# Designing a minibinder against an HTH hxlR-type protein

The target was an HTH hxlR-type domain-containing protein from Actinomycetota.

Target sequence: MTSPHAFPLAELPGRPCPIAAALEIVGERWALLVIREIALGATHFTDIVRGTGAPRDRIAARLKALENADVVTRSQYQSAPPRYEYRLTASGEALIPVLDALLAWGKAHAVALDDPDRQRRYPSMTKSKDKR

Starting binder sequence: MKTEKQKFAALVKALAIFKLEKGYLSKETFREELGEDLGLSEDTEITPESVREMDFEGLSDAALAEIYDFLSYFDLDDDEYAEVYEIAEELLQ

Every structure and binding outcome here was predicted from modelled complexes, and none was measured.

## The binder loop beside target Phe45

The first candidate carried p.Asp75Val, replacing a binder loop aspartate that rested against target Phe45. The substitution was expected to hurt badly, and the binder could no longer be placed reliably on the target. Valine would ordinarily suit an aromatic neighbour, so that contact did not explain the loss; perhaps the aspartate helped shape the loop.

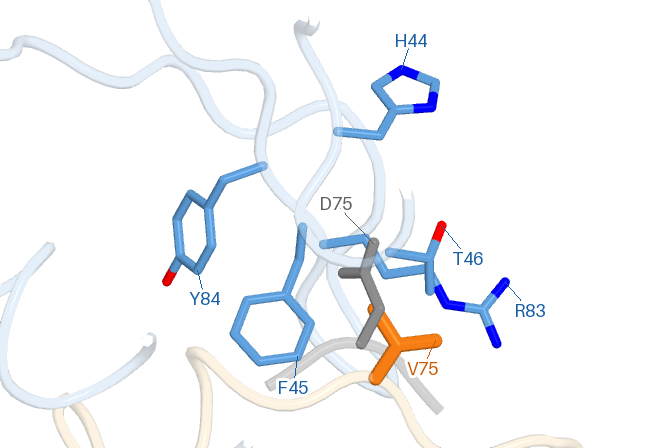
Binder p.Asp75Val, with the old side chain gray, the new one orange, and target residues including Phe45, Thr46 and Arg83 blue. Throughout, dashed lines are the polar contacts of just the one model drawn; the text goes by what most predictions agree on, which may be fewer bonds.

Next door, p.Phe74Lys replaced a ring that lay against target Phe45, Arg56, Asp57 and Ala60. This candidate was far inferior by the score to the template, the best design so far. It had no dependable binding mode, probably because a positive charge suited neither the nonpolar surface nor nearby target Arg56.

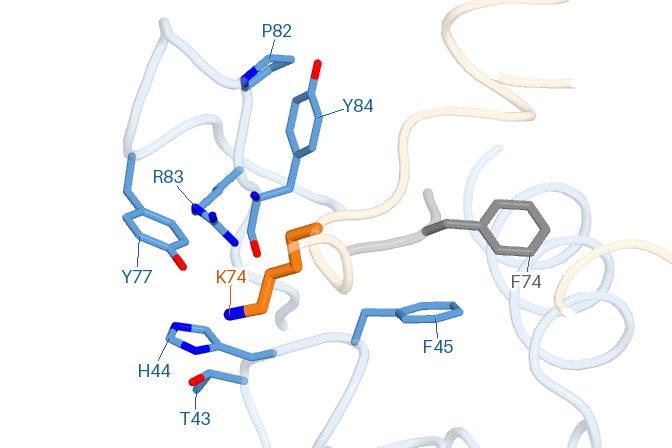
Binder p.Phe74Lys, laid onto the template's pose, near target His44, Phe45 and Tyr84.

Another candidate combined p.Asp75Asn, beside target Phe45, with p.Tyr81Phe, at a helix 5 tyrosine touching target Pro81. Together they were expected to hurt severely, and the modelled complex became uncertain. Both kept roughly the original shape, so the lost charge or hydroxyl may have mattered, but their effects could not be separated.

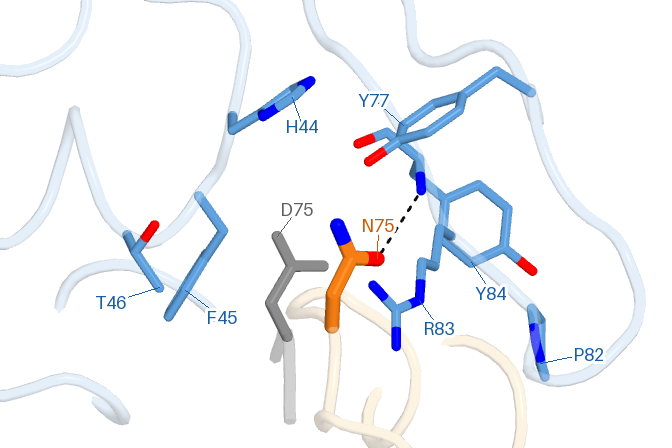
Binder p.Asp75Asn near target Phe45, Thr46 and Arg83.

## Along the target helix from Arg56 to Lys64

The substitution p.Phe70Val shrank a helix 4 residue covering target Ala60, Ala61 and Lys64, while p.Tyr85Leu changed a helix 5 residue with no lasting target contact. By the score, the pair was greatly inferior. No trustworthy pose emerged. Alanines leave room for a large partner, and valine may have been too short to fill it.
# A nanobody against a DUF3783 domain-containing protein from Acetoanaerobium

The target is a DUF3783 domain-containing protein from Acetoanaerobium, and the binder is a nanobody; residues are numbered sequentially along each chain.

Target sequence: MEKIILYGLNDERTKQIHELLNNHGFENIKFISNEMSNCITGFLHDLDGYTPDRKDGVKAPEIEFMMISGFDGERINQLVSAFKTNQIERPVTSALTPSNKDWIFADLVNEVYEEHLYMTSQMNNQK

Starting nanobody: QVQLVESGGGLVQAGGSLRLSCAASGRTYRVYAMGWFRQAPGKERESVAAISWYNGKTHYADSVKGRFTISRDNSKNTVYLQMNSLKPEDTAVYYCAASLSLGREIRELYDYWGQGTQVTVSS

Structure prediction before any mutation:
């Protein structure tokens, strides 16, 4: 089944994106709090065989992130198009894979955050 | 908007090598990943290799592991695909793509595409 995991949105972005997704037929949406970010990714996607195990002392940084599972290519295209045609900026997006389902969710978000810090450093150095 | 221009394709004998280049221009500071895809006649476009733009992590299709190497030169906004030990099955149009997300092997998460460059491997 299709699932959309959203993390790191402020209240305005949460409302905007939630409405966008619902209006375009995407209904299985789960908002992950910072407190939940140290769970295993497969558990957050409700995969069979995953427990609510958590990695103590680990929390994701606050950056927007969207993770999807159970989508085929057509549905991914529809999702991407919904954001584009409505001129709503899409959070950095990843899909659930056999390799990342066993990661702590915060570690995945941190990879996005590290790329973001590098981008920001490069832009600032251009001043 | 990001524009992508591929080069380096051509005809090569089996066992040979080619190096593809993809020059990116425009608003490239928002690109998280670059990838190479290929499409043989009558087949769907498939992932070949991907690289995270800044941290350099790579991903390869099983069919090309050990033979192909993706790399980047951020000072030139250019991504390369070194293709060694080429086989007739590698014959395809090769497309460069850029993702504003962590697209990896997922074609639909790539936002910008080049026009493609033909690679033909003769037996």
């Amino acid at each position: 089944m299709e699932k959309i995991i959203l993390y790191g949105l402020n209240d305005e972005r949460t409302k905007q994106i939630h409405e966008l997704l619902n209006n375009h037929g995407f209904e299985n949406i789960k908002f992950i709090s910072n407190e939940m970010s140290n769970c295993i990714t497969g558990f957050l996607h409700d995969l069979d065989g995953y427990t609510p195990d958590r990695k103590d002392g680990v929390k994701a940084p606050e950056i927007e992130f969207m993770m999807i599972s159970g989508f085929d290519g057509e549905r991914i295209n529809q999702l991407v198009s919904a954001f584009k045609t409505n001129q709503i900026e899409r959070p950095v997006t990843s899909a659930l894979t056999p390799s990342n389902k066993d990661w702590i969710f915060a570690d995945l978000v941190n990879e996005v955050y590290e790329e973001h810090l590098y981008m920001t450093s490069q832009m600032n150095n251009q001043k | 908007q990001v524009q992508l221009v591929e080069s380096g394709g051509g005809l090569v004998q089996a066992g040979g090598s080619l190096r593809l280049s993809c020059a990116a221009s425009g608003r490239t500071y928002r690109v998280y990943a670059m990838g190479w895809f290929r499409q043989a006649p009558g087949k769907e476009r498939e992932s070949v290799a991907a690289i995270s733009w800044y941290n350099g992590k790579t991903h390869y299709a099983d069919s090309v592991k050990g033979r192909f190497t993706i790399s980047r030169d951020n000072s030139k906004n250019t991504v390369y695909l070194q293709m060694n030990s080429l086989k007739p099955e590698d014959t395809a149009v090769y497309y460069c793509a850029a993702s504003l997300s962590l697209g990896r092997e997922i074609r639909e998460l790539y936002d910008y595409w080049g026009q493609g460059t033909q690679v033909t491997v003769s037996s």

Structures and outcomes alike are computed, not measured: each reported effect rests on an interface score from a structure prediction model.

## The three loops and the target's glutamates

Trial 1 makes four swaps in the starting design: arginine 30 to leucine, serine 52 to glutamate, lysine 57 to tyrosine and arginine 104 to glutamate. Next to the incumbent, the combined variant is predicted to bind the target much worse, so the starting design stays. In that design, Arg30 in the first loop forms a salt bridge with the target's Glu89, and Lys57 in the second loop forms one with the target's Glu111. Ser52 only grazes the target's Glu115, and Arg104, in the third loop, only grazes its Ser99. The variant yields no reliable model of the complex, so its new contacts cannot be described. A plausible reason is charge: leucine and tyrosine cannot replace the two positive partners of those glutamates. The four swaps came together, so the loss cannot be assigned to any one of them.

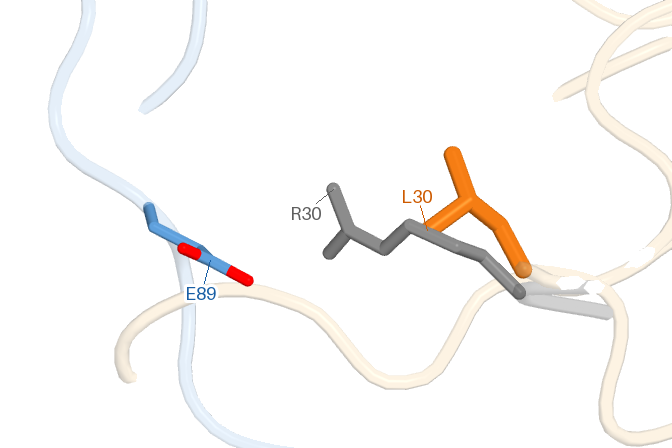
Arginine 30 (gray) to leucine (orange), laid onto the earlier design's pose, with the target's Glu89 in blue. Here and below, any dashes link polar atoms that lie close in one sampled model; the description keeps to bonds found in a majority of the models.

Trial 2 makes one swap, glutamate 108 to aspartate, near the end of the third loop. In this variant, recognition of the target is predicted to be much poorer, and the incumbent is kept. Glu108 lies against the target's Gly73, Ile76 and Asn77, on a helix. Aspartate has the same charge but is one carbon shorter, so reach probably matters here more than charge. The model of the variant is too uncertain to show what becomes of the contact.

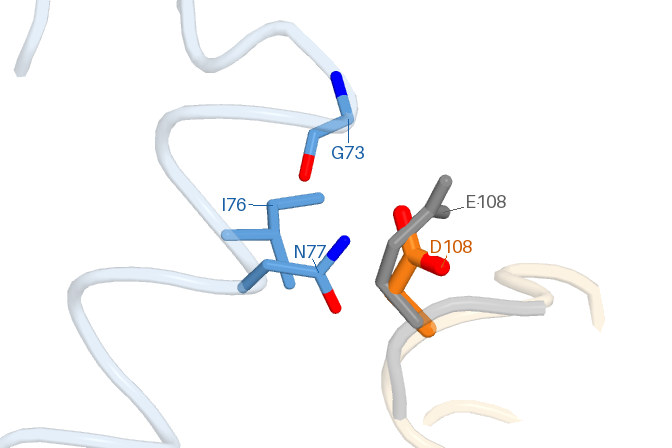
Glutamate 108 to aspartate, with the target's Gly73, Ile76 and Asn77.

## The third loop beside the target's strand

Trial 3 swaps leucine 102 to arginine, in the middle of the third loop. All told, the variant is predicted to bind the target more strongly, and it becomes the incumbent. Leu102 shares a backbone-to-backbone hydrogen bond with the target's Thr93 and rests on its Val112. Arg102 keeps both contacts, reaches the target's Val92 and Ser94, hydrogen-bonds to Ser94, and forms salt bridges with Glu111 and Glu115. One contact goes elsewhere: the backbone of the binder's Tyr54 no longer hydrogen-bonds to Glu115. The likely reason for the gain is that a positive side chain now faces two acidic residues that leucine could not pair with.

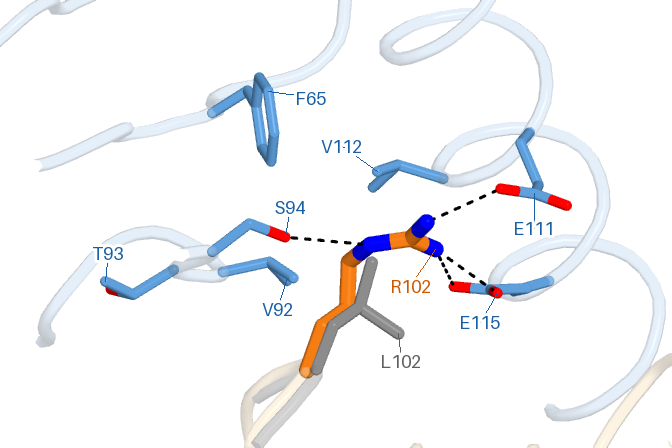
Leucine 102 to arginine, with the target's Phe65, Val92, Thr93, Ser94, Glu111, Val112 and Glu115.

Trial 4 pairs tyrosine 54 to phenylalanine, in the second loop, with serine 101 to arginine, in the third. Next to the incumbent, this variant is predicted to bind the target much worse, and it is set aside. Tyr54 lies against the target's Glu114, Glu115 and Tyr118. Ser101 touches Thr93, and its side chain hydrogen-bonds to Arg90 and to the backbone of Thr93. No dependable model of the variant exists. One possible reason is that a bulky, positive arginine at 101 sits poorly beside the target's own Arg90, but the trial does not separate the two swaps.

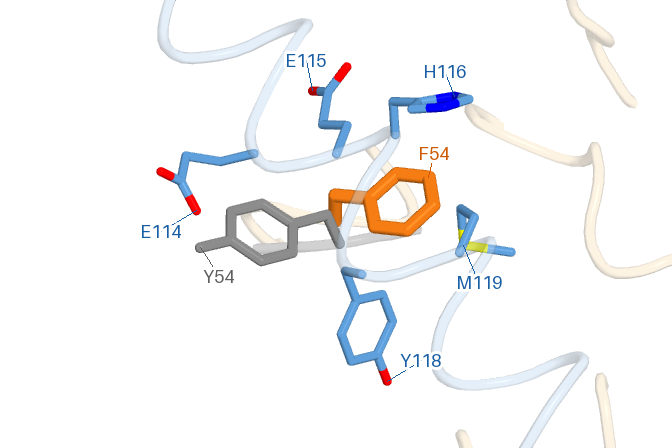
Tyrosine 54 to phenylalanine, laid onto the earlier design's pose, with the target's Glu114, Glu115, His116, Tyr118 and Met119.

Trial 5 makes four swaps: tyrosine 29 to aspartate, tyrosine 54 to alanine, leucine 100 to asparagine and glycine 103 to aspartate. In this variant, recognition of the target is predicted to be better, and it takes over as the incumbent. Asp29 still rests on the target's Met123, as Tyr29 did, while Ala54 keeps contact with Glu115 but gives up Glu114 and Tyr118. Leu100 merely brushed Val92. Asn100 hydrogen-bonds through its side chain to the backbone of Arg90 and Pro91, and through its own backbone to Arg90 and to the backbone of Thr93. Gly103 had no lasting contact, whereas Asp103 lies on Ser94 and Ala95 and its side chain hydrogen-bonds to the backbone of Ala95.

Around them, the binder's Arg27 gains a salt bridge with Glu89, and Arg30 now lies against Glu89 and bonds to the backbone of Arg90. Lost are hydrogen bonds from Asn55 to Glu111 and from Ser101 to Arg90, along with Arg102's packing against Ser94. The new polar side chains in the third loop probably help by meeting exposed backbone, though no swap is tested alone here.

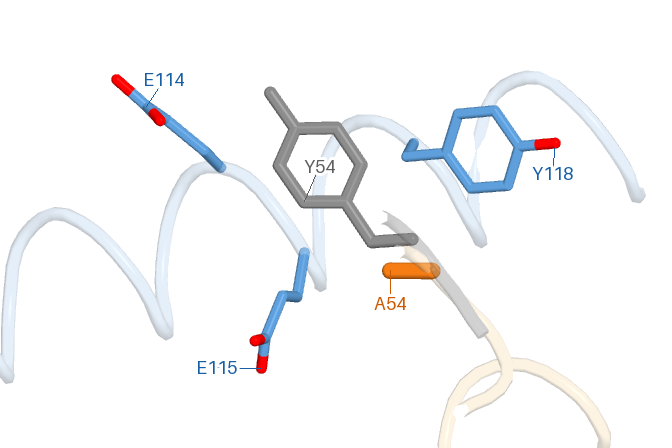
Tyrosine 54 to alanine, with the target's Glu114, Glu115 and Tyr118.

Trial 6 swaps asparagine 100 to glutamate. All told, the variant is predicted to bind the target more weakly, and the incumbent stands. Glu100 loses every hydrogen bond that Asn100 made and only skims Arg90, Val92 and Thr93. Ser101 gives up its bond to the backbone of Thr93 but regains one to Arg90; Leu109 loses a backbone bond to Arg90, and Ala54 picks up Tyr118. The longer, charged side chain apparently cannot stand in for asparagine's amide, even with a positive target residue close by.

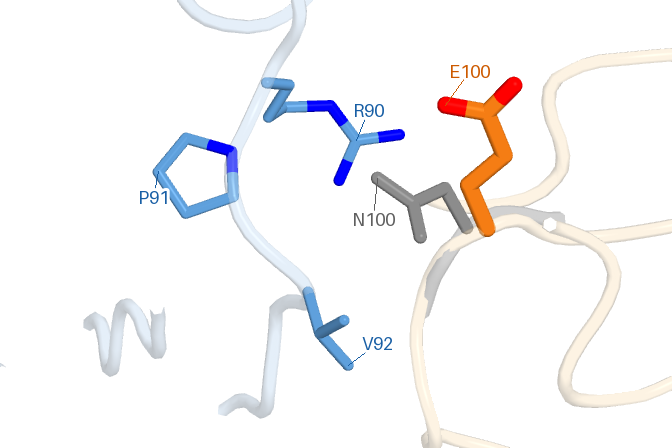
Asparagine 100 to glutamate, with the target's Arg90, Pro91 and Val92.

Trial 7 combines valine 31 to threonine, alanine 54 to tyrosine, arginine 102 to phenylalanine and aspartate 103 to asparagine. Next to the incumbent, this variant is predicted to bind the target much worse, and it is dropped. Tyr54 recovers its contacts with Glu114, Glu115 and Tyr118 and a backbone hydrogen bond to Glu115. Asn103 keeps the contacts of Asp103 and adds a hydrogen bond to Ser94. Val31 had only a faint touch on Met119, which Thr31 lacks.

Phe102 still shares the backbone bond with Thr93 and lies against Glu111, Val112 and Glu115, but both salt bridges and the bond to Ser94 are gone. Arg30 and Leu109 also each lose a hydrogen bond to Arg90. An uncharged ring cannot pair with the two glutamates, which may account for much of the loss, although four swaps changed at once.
━━━━━━━━━━━━━━━━━━━━
§ **BRIEF**
Output nothing but the number of lines in the data containing the string "hxlR".

§ **SOLUTION TO THIS TASK**
2